陈喜儒
并不陌生
初次到台湾,却毫无陌生之感。衣食住行、风俗习惯,自不用说,文化传统、语言文字,也无障碍,宛如旧地重游,亲切而熟悉。台湾人普通话讲得好,问路购物,简直比在福建、广东还方便。可见五千年文化的根脉,血浓于水的亲情,谁想撕裂粉碎,都是蚍蜉撼树,痴心妄想。
台湾街头商铺的牌匾,都是繁体,横平竖直,朴素清雅,不像大陆有些城市,街头文字泛滥成灾,结体险隆,龙飞风舞,宛若天书。但在台北街头漫步,也不时见些奇怪文字,如“夜逃屋”、“二奶征信”、“越南新娘”等等,非字不识,乃不解其意也。问台湾朋友,他说“夜逃屋”是酒吧或咖啡馆,夜里休闲之所。“二奶征信”是私人侦探所,受夫人委托,专门调查台商包养二奶事。已经有这样的专业机构,可见包养二奶已成痼疾。“越南新娘”是婚姻介绍所,介绍越南姑娘嫁到台湾云云。

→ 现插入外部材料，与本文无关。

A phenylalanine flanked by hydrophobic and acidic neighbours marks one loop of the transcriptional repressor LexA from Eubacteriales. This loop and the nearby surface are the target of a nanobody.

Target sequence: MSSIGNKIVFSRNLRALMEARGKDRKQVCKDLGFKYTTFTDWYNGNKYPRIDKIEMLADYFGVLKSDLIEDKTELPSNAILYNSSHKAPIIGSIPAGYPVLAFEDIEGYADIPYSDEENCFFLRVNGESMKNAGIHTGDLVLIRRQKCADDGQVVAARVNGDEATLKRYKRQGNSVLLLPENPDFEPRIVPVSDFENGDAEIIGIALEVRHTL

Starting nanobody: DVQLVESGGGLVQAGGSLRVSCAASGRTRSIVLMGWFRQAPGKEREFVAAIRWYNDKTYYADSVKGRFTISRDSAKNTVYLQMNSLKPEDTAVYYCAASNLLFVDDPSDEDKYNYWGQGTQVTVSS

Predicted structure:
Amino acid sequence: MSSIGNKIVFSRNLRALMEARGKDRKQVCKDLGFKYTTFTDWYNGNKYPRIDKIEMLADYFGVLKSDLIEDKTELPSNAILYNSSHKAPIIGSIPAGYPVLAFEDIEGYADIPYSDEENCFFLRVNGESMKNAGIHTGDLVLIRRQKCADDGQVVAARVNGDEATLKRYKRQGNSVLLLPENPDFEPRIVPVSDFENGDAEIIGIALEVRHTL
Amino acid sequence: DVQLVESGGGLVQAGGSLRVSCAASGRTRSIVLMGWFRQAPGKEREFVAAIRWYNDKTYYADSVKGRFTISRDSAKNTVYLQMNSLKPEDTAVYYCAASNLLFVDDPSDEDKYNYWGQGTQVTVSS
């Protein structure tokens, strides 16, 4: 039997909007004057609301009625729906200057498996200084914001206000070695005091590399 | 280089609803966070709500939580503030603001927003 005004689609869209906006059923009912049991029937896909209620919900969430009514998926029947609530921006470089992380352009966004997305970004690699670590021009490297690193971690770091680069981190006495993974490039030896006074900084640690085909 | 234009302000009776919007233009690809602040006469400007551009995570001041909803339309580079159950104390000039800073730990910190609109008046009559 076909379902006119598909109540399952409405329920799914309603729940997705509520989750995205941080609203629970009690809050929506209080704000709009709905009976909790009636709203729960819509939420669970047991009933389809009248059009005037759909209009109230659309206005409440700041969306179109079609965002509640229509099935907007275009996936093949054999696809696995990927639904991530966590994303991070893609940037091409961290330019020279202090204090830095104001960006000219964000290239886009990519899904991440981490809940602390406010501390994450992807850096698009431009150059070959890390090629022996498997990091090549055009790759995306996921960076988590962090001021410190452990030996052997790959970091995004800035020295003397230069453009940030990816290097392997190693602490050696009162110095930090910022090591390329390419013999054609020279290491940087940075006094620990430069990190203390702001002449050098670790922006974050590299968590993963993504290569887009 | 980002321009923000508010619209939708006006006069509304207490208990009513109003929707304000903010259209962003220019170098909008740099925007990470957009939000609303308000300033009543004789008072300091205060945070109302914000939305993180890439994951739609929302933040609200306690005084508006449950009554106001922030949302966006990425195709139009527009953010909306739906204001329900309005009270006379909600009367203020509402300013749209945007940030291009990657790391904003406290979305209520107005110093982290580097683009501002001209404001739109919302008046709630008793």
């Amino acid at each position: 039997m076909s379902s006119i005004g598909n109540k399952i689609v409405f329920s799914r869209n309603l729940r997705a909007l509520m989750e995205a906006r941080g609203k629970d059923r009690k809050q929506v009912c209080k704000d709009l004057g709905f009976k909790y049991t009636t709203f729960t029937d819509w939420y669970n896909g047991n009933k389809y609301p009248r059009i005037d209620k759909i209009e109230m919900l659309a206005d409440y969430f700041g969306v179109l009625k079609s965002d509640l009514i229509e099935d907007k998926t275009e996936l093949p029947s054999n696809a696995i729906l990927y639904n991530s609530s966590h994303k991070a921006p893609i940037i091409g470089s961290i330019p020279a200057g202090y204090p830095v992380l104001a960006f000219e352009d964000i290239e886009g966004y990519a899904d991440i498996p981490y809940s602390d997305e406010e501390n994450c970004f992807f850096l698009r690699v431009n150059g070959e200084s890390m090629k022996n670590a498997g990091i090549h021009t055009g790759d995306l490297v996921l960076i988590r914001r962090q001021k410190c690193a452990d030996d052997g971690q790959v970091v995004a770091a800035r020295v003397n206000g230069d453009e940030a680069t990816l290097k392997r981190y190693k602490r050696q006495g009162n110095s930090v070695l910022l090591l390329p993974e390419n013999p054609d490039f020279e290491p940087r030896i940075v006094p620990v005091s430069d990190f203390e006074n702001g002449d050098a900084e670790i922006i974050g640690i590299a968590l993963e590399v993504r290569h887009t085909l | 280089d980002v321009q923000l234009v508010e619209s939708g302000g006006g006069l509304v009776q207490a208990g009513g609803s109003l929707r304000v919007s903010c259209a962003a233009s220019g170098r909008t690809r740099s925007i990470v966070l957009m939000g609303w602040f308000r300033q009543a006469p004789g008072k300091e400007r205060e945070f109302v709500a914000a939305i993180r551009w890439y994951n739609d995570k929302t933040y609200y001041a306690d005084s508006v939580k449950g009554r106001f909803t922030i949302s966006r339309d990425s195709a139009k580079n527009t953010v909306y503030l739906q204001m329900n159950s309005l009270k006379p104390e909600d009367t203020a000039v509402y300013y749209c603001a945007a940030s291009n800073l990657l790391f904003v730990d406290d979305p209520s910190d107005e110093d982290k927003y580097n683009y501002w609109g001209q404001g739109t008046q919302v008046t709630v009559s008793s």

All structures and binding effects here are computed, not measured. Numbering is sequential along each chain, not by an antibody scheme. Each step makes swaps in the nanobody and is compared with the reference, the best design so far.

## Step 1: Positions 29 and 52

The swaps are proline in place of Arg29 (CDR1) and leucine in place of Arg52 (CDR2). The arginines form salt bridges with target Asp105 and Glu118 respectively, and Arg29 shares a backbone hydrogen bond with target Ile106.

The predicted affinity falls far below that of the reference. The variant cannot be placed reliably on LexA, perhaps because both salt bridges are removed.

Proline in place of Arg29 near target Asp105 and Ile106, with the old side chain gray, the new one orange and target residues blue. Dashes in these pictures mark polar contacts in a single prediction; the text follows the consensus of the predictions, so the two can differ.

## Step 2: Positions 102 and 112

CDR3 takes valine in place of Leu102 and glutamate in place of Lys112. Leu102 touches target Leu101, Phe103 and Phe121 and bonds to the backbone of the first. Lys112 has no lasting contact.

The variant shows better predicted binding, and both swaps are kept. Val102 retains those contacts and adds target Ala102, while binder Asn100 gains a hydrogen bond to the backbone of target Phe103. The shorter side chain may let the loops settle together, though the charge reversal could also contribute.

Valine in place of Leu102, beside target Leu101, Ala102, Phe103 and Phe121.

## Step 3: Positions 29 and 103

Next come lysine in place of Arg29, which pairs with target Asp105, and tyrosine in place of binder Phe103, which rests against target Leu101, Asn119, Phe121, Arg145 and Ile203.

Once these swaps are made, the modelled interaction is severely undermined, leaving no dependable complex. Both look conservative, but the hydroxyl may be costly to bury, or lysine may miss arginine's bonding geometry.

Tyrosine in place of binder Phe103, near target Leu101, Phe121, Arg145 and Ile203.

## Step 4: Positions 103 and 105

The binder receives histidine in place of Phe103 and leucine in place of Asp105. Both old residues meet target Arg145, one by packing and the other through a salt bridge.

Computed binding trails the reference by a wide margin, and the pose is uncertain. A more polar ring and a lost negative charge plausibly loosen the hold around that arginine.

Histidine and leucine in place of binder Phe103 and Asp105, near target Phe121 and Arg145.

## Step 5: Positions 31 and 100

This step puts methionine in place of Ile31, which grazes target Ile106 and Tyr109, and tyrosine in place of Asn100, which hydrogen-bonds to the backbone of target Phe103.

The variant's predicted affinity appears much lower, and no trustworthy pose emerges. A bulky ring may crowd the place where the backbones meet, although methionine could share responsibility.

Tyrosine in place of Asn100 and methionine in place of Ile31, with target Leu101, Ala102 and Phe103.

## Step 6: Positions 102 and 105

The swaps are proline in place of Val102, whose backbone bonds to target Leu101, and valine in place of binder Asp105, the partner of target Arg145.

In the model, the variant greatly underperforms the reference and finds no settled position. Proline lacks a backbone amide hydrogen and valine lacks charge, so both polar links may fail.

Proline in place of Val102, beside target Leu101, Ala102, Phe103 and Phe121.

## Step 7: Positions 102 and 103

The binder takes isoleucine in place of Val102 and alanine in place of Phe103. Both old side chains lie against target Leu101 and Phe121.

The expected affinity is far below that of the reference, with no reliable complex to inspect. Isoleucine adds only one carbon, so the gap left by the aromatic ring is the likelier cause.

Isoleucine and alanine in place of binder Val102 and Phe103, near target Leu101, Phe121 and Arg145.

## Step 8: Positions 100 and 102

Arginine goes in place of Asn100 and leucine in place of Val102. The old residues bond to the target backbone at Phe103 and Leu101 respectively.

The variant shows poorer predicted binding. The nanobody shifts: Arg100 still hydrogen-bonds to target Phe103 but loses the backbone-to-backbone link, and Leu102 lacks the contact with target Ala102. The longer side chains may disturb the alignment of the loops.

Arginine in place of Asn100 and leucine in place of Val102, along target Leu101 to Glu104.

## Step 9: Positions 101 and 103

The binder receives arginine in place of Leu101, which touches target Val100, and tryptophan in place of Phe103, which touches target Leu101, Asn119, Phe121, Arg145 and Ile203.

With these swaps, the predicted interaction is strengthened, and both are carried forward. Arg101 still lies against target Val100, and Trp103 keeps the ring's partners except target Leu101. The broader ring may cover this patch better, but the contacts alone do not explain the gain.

印象最深的,是台湾同胞的亲切。在台北时,晚上出来闲逛,无意中进了一家茶叶店。店面不大,两侧摆着茶与茶具,中间有个月亮门,把铺面与品茶处分开。门里正中墙上挂着一个条幅,上书“茶道”两个大字,下面摆着一套仿古桌椅,上置茶具,墙两侧各挂一幅水墨山水。虽是商店,却幽雅宁静,宛如书屋。店内萧条,没有顾客,一男一女,相对而坐,看样子是夫妻。看我进来,为我倒了杯热茶。我平素喝绿茶,对乌龙茶兴趣不大,但这次可能是走累了,口渴,觉得格外清香。聊起茶,主人侃侃而谈,说台湾茶由福建传来,有冻顶乌龙、文山包种、白毫乌龙、铁观音。在鹿谷、阿里山、玉山等地,茶园很多,尤以南投鹿谷乡的冻顶山最有名。山林雨露造就的冻顶乌龙,茶色清澄,甘醇浓香。
他问我大陆人喝什么茶?我说大陆地域辽阔,民族众多,风俗习惯不同,地理环境迥异,喝的茶也不一样。一般来说,北京、东北喝香片的多些,蒙古兄弟喝奶茶,江浙一带以绿茶为主,福建喜乌龙,云南人爱普洱,湖南还有将茶叶、老姜、芝麻、盐捣在一起的擂茶……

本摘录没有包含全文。